**TASK DIRECTIONS**.
Go through the data and copy every line in which "acid" appears.

**MATERIAL FOR THIS TASK**.
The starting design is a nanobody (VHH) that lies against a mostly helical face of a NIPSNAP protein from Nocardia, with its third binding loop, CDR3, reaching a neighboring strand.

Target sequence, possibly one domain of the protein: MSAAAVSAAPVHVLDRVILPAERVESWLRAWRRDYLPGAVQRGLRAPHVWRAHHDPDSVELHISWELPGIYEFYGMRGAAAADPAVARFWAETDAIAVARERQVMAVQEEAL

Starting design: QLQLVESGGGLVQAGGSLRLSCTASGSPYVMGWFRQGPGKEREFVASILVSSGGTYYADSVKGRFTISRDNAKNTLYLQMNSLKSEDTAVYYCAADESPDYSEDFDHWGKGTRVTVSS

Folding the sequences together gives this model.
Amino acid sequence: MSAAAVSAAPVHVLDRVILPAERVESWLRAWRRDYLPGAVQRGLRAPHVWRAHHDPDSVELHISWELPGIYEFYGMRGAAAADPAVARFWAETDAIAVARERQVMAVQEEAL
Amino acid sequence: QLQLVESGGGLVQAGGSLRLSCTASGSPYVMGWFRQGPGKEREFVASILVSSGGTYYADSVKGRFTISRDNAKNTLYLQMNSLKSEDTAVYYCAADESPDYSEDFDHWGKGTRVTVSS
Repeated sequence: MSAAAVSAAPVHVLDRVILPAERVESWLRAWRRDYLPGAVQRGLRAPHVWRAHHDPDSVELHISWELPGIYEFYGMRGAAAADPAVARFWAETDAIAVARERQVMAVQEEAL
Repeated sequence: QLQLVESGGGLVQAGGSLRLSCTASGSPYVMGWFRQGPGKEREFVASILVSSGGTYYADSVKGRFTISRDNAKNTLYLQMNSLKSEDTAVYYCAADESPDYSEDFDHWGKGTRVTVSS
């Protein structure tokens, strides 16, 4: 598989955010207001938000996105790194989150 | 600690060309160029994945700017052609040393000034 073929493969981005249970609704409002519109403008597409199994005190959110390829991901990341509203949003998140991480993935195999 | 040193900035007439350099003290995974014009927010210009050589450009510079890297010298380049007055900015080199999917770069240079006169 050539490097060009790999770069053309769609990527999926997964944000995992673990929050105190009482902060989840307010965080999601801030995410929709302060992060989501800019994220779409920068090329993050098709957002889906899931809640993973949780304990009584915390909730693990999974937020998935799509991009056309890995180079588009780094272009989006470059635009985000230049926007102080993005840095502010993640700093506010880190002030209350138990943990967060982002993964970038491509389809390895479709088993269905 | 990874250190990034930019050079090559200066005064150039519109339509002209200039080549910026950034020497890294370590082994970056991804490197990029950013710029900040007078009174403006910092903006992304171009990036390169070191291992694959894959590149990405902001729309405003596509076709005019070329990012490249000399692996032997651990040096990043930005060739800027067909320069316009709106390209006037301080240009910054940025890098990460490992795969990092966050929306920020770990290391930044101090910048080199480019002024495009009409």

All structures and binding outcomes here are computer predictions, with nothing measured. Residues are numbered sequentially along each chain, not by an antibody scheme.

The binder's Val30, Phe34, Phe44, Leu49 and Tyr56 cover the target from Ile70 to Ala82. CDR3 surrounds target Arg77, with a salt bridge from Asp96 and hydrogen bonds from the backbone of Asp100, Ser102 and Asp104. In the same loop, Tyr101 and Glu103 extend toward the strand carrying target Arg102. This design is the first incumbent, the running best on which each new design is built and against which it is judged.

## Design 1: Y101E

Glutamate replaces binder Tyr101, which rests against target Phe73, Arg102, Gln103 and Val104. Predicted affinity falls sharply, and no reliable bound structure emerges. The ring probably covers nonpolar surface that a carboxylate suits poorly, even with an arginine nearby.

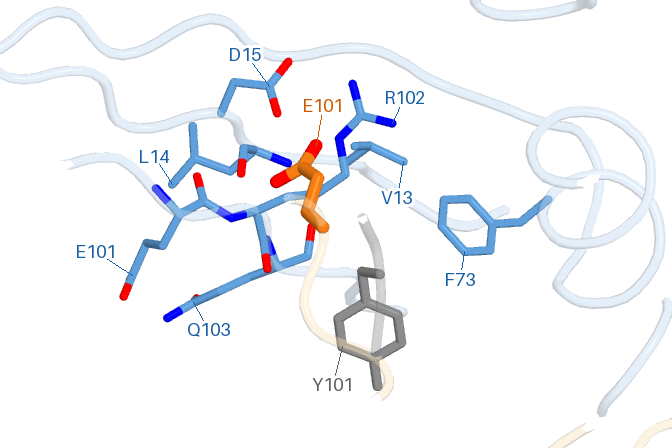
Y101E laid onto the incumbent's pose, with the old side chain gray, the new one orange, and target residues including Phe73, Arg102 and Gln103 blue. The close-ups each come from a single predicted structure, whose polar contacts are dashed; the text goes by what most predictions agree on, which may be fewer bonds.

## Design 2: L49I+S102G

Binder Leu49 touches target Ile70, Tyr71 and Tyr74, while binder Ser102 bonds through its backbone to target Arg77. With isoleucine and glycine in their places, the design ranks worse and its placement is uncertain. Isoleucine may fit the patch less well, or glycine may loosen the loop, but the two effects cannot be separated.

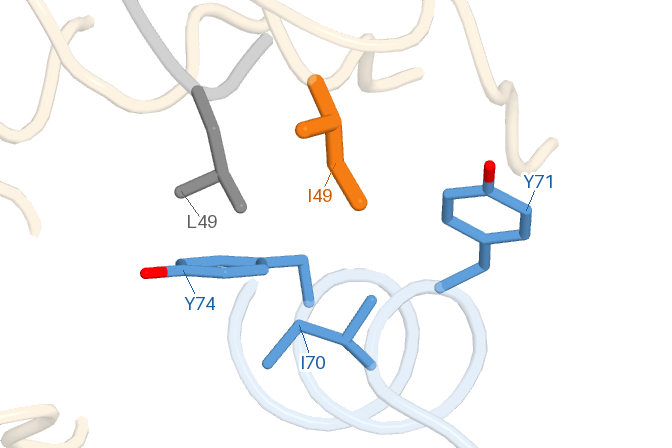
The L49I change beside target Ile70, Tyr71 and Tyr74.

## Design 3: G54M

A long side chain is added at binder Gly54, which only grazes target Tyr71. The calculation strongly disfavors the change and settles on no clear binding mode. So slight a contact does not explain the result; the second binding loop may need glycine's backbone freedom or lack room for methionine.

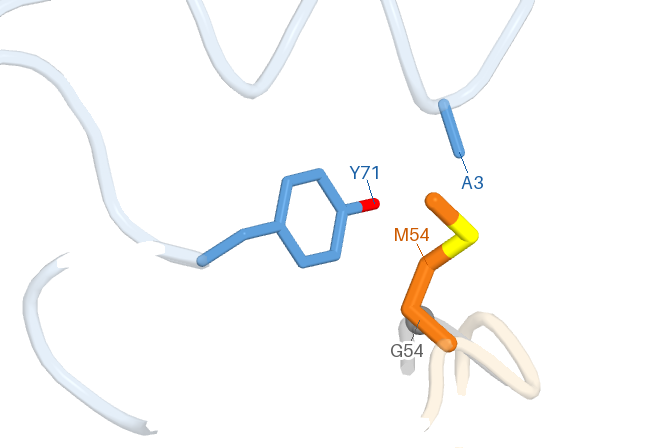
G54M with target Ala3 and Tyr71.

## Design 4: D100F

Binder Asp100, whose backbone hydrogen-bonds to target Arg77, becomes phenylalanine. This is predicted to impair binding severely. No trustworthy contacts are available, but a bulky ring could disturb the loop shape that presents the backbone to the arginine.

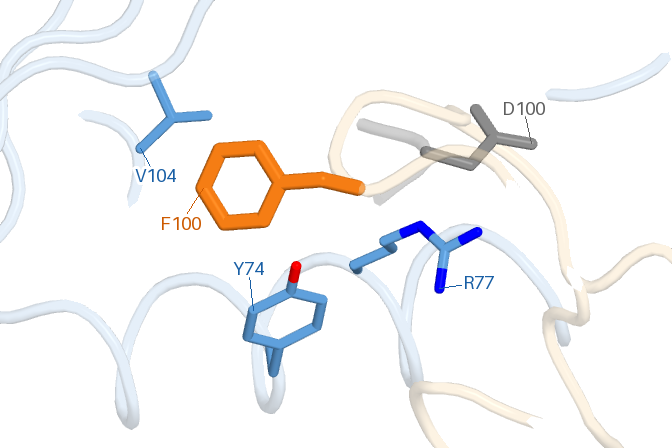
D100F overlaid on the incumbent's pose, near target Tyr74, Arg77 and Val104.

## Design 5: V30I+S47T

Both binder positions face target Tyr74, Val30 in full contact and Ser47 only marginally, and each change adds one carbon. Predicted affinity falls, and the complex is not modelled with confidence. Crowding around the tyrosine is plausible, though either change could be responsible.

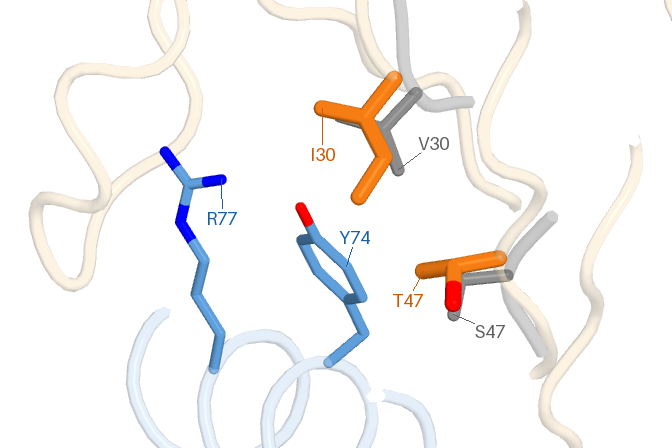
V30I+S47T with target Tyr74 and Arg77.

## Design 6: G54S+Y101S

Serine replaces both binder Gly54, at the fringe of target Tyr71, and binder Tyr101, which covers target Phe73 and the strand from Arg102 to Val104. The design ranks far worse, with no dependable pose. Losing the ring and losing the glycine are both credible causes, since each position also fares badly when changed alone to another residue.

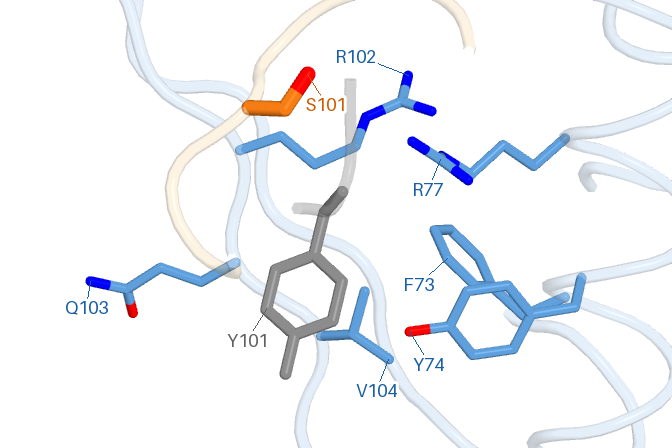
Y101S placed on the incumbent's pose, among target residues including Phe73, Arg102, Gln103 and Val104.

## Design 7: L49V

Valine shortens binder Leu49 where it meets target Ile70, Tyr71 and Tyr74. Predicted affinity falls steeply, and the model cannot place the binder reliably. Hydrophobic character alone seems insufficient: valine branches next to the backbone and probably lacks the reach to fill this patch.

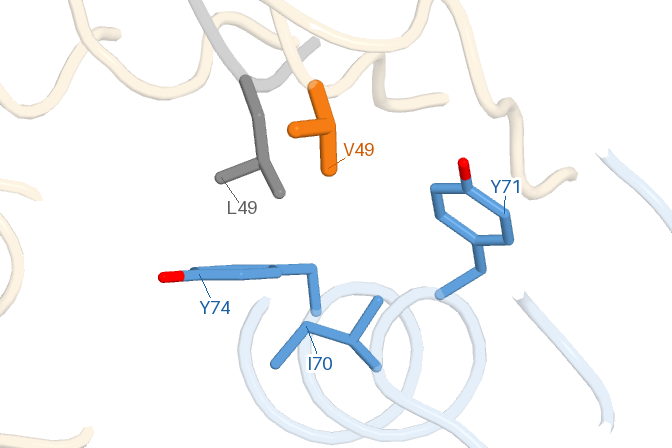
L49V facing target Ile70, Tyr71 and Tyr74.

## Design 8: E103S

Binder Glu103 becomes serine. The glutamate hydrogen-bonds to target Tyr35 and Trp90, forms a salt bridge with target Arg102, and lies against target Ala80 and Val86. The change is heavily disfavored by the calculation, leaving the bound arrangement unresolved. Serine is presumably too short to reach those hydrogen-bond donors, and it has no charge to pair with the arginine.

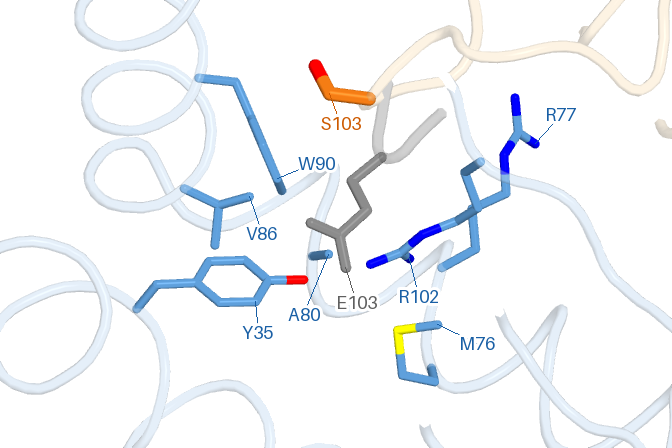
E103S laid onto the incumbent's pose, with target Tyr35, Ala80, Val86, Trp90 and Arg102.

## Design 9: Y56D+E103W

**YOUR SOLUTION**.
Amino acid sequence: MSAAAVSAAPVHVLDRVILPAERVESWLRAWRRDYLPGAVQRGLRAPHVWRAHHDPDSVELHISWELPGIYEFYGMRGAAAADPAVARFWAETDAIAVARERQVMAVQEEAL
Amino acid sequence: QLQLVESGGGLVQAGGSLRLSCTASGSPYVMGWFRQGPGKEREFVASILVSSGGTYYADSVKGRFTISRDNAKNTLYLQMNSLKSEDTAVYYCAADESPDYSEDFDHWGKGTRVTVSS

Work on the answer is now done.